NASA Data and Technology for Precision Ag and How to Get It
Since 1959, NASA Goddard Space Flight Center has been studying the planet Earth from Space. As NASA’s only launch center, we fly a lot of birds. Goddard products you probably know include the satellite weather images you see on the news, Landsat, global climate models, and much more. With around 10,000 scientists and engineers, we are the world’s largest earth observation center. Our network of satellites (plus data from our cooperators around the world) plus our analytical tools can help you better understand vegetation structure, nutrient status, stress responses, water quality and quantity, crop residue quantity and condition, and longer term trends affecting farm and forest operations. A big part of our mission is making this wealth of data, technology, and capabilities available to the American people to better lives and stimulate the economy. Join us to find out what we have and how you can tap into it.
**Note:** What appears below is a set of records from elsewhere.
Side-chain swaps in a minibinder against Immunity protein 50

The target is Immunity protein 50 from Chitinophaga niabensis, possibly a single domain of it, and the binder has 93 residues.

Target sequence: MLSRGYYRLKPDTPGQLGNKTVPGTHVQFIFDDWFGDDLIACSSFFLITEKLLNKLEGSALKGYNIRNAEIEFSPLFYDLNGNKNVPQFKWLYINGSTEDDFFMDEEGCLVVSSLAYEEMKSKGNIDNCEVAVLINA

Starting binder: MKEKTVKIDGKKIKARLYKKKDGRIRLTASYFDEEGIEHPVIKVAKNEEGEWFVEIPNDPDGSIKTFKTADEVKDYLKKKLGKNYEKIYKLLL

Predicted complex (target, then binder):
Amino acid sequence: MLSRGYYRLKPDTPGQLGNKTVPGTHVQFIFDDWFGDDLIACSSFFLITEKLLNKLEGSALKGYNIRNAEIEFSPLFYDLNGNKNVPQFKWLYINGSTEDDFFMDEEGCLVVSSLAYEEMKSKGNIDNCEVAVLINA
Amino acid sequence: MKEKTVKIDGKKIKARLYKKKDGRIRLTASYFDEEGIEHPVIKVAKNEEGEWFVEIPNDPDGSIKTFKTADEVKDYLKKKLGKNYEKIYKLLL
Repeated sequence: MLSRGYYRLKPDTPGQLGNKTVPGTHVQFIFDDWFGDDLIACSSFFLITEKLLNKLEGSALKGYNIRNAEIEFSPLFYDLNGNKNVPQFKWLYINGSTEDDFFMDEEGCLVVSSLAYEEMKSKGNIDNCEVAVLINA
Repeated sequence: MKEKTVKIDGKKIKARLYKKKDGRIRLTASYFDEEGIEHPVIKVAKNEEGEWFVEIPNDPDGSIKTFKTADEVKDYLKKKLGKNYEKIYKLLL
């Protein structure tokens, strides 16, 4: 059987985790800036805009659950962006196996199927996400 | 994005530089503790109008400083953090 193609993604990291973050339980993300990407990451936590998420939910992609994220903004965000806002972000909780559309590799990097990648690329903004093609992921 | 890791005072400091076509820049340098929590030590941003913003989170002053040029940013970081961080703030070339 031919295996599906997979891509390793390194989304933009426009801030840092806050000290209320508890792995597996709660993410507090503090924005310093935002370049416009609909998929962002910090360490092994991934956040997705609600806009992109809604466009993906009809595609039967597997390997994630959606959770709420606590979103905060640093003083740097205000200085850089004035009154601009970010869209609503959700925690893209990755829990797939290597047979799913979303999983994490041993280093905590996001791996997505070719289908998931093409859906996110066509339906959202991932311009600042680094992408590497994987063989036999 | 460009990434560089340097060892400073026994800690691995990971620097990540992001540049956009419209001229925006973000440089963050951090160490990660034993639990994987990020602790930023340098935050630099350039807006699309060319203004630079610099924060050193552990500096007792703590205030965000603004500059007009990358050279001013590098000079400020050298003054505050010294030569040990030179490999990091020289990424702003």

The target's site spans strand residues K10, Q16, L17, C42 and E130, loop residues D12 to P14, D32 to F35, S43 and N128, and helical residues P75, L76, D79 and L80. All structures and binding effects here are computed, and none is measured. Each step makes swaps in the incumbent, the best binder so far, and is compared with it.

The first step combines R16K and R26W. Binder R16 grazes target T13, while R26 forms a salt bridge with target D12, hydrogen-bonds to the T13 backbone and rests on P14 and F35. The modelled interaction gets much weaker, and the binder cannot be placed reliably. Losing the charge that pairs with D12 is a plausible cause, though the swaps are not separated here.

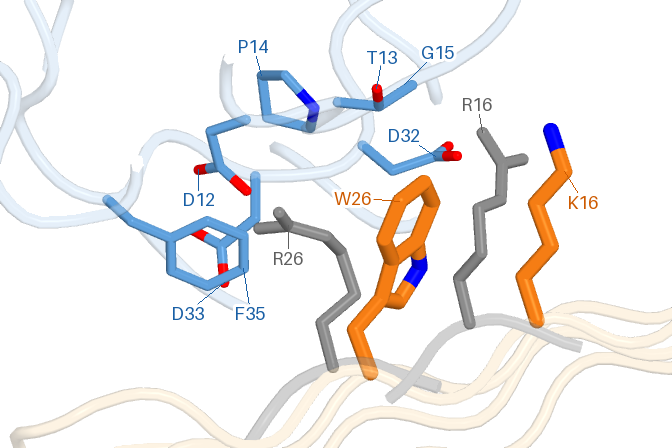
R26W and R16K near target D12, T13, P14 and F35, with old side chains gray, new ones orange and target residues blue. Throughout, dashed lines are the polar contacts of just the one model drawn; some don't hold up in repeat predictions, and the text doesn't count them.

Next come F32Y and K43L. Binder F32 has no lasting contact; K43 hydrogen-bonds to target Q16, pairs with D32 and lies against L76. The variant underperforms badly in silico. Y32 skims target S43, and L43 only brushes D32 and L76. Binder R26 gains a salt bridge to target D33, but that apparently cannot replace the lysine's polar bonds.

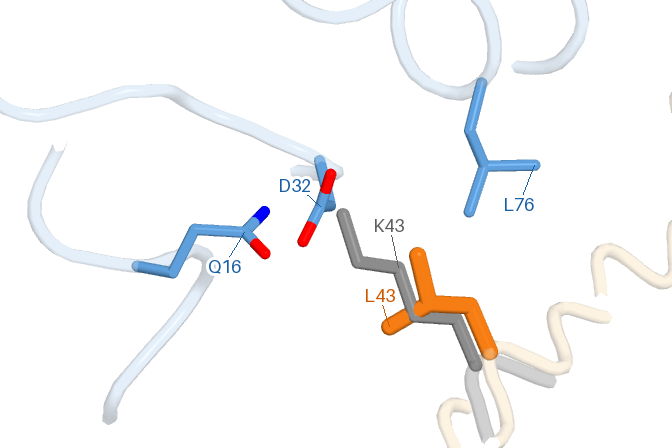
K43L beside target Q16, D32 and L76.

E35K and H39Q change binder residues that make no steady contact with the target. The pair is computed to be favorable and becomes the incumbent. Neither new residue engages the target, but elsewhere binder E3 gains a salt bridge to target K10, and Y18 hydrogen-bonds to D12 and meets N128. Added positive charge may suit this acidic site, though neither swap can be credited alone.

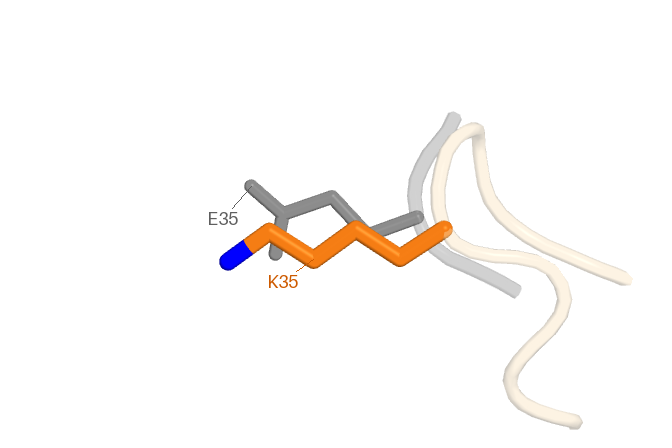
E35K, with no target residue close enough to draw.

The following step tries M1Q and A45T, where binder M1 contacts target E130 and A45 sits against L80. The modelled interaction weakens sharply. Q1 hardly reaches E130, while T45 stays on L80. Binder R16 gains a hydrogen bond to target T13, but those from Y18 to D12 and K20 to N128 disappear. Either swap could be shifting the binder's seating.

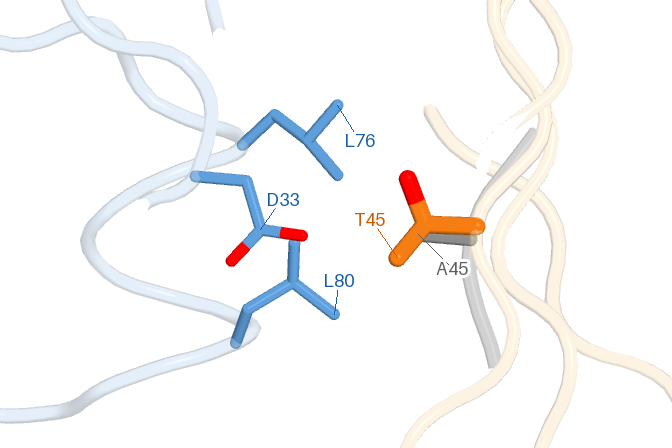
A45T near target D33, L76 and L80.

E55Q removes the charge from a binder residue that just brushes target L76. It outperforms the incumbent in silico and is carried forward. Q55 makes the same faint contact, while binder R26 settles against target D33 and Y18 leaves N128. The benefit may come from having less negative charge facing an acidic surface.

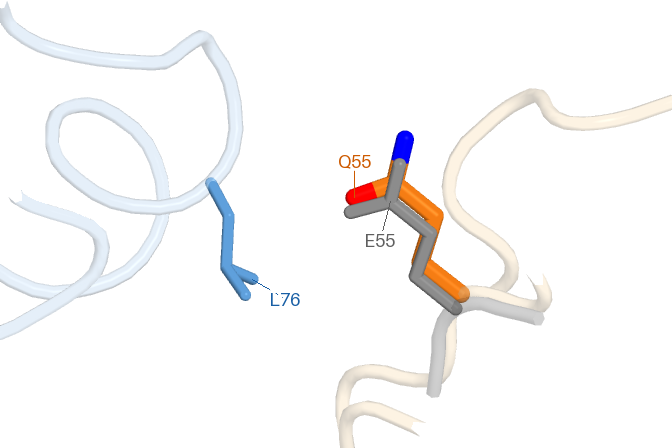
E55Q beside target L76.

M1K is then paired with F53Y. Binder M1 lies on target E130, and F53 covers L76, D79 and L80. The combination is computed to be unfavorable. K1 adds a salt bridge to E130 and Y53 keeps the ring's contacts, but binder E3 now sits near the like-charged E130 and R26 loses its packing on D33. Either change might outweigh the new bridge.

Biography: Phyl Speser, J.D., Ph.D., is on the senior staff of NASA Goddards technology transfer/industry partnering office. He became involved with precision agriculture in the 1990s as the commercialization support contractor for USDAs Small Business Innovation Research Program. Dr. Speser helped draft and enact most of the legislation establishing the current US science, engineering, and technology system,. He is widely acknowledge to be one of the founders of the field of technology transfer/commercialization and authored of the best-selling textbook, The Art & Science of Technology Transfer (Wiley, 2006), among other accomplishments. Semi-retired, he lives on and manages a redwood planation in Northern California. A member of the Comptche Volunteer Fire Department, his current hobby is developing a field-portable UAV for wildland firefighting.